The move comes against the backdrop of extreme bearish positioning by foreign institutional investors (FIIs) in the derivatives market. Data from the NSE for September 5 showed that FIIs net sold ₹1,305 crore in the cash market, even as domestic institutional investors (DIIs) absorbed the pressure with net buying of ₹1,821 crore.
The sharper trend was visible in index futures, where FIIs unwound 1,300 long positions and added 1,500 fresh shorts, dragging their long-to-short ratio to a striking 7:93. Such extreme positioning, dealers say, has often been a precursor to sharp short covering rallies. “Every time FII shorts have risen to record highs, Nifty has surged over 2,000 points across the following 3–4 series,” said a dealer tracking derivatives flows.
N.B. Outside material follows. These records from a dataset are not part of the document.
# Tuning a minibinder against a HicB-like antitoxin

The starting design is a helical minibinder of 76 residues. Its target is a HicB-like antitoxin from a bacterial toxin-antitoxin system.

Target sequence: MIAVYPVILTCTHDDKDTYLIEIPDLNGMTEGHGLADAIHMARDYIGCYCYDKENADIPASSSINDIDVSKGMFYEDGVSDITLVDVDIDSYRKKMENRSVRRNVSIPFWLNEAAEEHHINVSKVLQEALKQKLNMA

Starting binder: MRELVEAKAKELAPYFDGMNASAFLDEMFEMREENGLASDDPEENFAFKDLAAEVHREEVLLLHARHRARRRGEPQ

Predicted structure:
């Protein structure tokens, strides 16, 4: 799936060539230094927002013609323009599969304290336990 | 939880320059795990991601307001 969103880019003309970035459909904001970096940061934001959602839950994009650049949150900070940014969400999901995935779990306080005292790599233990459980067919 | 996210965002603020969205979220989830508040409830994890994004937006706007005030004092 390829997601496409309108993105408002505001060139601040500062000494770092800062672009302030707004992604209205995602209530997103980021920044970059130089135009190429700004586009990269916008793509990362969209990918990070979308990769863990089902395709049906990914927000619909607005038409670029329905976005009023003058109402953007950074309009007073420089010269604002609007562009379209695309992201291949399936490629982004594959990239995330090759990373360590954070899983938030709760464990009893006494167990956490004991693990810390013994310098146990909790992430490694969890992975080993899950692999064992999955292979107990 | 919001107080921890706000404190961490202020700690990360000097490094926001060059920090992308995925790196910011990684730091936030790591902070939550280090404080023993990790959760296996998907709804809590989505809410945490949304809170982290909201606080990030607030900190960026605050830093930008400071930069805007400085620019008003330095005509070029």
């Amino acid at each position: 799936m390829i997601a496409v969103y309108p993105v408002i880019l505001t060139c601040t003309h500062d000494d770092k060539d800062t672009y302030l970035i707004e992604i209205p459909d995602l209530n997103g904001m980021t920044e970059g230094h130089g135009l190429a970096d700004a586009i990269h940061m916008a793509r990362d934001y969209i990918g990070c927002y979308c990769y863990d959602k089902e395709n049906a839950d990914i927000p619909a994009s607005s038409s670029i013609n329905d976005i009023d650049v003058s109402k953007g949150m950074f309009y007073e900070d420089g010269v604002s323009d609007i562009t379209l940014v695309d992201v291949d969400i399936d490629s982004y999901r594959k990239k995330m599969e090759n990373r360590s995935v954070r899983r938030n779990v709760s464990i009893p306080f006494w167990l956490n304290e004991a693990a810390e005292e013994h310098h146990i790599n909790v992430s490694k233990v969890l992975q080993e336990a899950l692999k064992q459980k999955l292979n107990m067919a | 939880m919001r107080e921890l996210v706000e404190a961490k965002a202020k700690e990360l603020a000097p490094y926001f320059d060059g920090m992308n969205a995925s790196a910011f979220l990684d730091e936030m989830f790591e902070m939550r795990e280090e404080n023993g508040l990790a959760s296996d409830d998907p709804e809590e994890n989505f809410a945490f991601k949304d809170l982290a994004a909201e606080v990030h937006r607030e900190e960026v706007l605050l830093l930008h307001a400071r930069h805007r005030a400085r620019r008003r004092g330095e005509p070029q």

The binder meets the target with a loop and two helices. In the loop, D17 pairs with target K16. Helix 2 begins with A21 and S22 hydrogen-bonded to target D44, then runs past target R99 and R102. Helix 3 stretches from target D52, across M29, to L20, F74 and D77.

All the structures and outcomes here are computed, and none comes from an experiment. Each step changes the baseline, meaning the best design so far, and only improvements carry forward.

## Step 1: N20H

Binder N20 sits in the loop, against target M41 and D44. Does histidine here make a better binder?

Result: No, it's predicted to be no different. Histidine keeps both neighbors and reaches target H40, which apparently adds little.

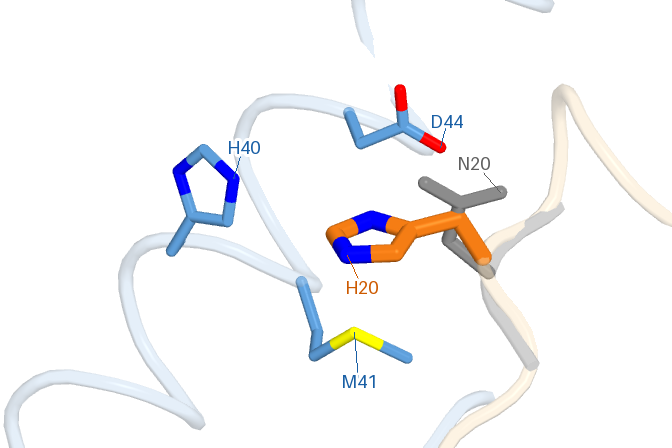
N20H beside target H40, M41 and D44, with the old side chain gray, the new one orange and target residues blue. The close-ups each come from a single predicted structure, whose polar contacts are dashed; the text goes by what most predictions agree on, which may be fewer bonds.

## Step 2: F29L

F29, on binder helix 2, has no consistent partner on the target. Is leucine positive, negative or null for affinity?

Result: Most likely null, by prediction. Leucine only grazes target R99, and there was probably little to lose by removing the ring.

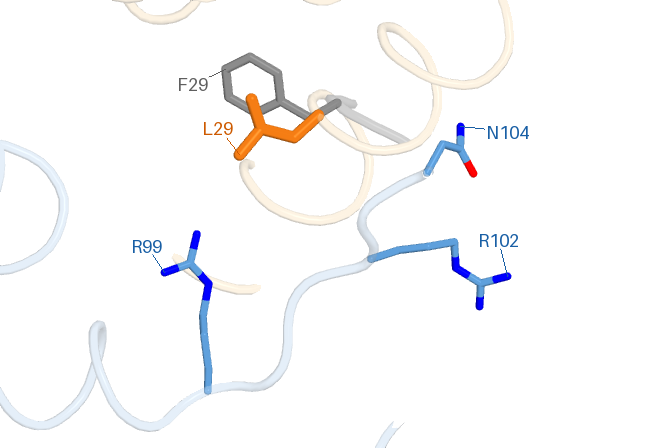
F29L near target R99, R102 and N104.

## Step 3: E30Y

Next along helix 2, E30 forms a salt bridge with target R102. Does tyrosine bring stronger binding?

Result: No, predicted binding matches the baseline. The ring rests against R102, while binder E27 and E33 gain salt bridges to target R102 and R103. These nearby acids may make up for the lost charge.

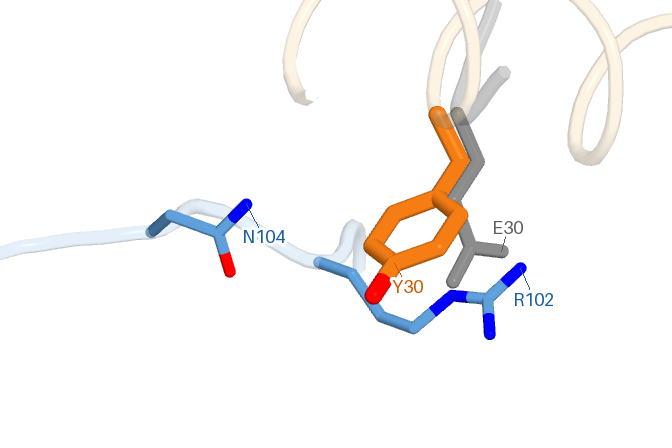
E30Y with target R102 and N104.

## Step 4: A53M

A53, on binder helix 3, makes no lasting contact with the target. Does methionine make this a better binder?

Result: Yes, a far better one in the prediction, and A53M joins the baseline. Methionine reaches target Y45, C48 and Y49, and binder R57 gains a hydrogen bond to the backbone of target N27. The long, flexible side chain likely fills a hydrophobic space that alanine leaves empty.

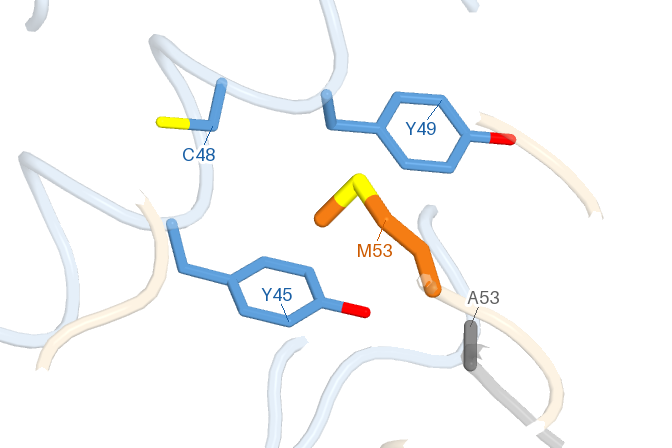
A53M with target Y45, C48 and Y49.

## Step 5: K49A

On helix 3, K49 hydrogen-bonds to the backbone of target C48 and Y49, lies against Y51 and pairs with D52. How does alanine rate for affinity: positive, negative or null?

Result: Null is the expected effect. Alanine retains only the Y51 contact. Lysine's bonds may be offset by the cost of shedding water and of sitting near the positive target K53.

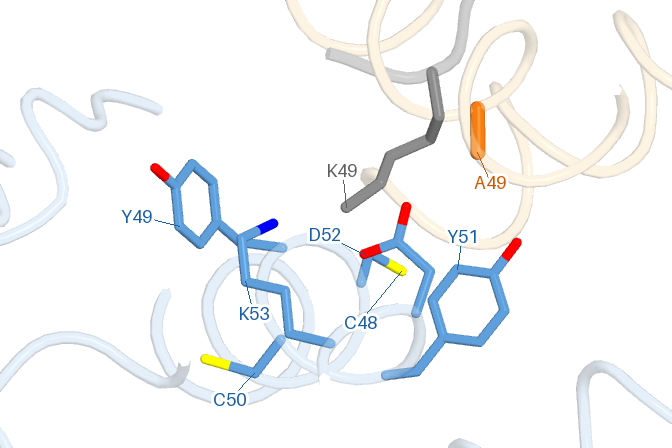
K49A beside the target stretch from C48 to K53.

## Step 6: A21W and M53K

At the index level, the Sensex closed nearly flat at 80,710 (-7 points), while the Nifty 50 ended marginally higher at 24,741 (+6 points). The Bank Nifty gained 39 points to close at 54,114, while the Nifty Midcap 100 continued its outperformance with a 116-point rise.
Adding to the optimism, recent positive comments from US President Donald Trump and Prime Minister Narendra Modi have buoyed sentiment. Traders now expect supportive global cues to further boost risk appetite.
If history is any guide, the extreme short build-up could be the trigger for a powerful rebound in Indian equities, with September 8 potentially marking the beginning of a sharp upward phase led by short covering in index futures.